:: The problem ::
Print nothing except the lines of the listing below from the line with "Tutor: Predicted binding is much" to the line with "Student: What about", each exactly as written, both ends included.

:: Given data ::
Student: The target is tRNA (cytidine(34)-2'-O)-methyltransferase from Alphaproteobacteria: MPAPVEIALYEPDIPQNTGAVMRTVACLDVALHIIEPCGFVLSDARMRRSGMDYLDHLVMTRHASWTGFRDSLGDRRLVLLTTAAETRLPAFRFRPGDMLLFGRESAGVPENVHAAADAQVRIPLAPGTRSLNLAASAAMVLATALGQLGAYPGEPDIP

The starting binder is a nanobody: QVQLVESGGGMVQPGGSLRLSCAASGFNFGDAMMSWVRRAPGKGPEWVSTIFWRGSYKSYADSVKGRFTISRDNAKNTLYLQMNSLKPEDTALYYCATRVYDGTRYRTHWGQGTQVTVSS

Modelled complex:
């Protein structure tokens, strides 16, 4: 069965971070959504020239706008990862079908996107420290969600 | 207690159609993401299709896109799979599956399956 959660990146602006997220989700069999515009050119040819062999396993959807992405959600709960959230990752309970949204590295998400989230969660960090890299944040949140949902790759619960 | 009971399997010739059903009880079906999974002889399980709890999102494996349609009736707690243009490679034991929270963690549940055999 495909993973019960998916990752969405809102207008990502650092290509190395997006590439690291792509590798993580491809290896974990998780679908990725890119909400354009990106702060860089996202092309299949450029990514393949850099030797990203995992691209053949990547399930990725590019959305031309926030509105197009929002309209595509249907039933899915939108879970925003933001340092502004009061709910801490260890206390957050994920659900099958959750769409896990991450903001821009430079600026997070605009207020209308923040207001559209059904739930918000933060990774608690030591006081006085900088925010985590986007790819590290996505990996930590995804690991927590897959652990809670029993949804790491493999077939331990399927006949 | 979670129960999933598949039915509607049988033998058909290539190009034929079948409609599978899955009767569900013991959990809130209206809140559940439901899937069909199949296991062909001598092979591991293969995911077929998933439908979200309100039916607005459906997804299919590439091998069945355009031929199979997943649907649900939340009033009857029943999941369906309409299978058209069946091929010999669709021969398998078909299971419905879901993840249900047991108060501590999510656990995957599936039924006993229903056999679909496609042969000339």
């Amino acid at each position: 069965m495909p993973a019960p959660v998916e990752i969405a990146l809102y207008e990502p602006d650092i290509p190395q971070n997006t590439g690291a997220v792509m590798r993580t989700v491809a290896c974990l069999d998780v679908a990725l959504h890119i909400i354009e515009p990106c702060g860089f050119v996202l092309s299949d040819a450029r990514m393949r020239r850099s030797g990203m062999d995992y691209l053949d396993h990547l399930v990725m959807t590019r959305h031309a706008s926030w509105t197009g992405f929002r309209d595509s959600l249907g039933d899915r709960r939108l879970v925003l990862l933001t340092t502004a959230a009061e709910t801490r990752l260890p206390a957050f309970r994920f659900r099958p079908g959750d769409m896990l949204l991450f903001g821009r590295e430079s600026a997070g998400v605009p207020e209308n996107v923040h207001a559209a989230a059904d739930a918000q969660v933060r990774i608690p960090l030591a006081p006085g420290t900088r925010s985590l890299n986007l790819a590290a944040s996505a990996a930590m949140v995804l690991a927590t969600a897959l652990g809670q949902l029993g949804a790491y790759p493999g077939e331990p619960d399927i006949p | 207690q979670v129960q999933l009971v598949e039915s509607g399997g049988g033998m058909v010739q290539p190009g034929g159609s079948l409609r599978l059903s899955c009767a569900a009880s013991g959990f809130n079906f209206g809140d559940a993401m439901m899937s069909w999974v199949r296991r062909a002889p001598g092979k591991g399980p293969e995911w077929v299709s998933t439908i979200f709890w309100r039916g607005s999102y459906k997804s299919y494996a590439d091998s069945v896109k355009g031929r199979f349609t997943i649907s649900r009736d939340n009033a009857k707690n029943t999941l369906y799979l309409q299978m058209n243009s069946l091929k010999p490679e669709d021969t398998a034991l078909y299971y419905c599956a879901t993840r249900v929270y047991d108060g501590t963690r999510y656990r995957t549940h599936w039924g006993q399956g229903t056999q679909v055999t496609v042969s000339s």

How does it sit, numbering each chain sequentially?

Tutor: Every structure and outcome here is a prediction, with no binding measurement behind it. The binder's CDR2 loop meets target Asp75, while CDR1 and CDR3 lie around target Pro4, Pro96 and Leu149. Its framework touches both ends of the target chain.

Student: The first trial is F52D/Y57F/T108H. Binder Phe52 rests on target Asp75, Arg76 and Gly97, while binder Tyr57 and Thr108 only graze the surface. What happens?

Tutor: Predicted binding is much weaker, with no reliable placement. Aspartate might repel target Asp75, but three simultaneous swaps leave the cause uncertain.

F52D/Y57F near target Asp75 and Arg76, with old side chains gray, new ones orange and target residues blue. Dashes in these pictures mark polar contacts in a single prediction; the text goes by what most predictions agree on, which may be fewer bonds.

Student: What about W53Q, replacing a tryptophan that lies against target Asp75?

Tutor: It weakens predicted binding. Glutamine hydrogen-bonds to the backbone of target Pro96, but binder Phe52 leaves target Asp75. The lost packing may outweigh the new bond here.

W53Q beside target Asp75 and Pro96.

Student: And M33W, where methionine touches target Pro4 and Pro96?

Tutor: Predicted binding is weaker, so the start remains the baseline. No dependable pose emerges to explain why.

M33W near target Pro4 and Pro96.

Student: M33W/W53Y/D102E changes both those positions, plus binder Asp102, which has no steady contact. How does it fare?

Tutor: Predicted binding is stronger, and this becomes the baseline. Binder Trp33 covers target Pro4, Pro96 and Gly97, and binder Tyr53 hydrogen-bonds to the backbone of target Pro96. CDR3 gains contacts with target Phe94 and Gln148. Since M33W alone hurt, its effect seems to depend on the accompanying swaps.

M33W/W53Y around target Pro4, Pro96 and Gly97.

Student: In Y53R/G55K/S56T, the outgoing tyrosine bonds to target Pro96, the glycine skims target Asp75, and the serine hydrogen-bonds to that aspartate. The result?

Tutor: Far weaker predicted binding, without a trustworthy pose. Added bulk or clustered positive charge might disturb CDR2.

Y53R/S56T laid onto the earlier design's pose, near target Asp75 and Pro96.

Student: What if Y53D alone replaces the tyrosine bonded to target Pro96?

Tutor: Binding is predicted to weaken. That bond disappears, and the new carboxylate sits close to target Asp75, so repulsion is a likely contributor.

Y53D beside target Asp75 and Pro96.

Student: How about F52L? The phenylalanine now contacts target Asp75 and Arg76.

:: Task answer ::
Tutor: Predicted binding is much weaker, with no reliable placement. Aspartate might repel target Asp75, but three simultaneous swaps leave the cause uncertain.

F52D/Y57F near target Asp75 and Arg76, with old side chains gray, new ones orange and target residues blue. Dashes in these pictures mark polar contacts in a single prediction; the text goes by what most predictions agree on, which may be fewer bonds.

Student: What about W53Q, replacing a tryptophan that lies against target Asp75?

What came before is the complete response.